BEGIN The data

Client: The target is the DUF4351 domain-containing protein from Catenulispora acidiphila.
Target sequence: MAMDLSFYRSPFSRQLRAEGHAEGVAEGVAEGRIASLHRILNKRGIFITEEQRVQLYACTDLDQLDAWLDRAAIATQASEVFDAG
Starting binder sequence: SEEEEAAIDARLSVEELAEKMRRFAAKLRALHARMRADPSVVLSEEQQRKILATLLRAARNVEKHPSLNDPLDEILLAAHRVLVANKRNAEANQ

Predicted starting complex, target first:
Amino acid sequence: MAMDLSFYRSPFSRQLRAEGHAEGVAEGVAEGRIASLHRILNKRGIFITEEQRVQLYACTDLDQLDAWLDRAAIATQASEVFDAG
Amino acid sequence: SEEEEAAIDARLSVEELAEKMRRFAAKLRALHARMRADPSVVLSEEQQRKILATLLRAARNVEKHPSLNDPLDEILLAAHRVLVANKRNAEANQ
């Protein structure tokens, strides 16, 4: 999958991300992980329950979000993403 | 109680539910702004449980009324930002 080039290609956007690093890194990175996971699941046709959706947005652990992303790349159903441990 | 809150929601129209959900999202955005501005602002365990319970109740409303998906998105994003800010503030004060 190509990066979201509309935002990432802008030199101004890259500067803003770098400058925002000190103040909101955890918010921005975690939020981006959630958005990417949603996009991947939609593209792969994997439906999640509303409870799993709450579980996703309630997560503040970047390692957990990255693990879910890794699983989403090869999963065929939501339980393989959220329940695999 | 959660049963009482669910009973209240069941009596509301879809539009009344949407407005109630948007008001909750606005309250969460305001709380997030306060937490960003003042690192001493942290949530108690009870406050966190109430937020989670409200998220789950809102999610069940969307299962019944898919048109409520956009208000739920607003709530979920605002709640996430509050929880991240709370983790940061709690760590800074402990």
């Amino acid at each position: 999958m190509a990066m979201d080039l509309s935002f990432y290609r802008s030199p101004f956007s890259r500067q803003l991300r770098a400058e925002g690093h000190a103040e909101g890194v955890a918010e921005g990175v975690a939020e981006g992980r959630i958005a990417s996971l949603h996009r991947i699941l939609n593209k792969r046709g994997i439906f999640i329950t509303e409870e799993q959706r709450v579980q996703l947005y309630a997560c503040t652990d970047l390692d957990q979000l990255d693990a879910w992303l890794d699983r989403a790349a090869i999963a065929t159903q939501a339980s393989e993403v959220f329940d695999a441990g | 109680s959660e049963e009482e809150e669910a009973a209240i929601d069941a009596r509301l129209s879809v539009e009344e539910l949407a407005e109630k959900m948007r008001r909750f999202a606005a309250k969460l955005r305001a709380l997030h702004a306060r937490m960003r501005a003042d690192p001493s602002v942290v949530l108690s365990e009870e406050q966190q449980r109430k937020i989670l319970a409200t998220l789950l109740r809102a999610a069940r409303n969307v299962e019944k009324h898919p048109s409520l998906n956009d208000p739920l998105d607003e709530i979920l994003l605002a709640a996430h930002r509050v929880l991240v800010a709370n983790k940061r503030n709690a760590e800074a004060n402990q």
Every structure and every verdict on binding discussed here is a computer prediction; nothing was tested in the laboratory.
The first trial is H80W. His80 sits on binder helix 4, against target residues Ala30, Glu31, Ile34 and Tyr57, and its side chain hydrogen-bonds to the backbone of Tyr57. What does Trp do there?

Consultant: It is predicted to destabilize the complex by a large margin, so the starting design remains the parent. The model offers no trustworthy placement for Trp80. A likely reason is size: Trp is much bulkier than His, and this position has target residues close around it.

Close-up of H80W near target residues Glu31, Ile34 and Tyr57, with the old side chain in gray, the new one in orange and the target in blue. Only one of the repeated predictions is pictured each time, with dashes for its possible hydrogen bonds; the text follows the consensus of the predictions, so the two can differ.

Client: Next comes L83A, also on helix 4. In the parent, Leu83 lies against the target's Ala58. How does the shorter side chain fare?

END The data

What is needed: Among the records, find the lines that contain "MAMDLSFYRSPFSRQLRAEGHAEGVAEGVAEGRIASLHRILNKRGIFITEEQRVQLYACTDLDQLDAWLDRAAIATQASEVFDAG" and copy each of them.

Response:
Target sequence: MAMDLSFYRSPFSRQLRAEGHAEGVAEGVAEGRIASLHRILNKRGIFITEEQRVQLYACTDLDQLDAWLDRAAIATQASEVFDAG
Amino acid sequence: MAMDLSFYRSPFSRQLRAEGHAEGVAEGVAEGRIASLHRILNKRGIFITEEQRVQLYACTDLDQLDAWLDRAAIATQASEVFDAG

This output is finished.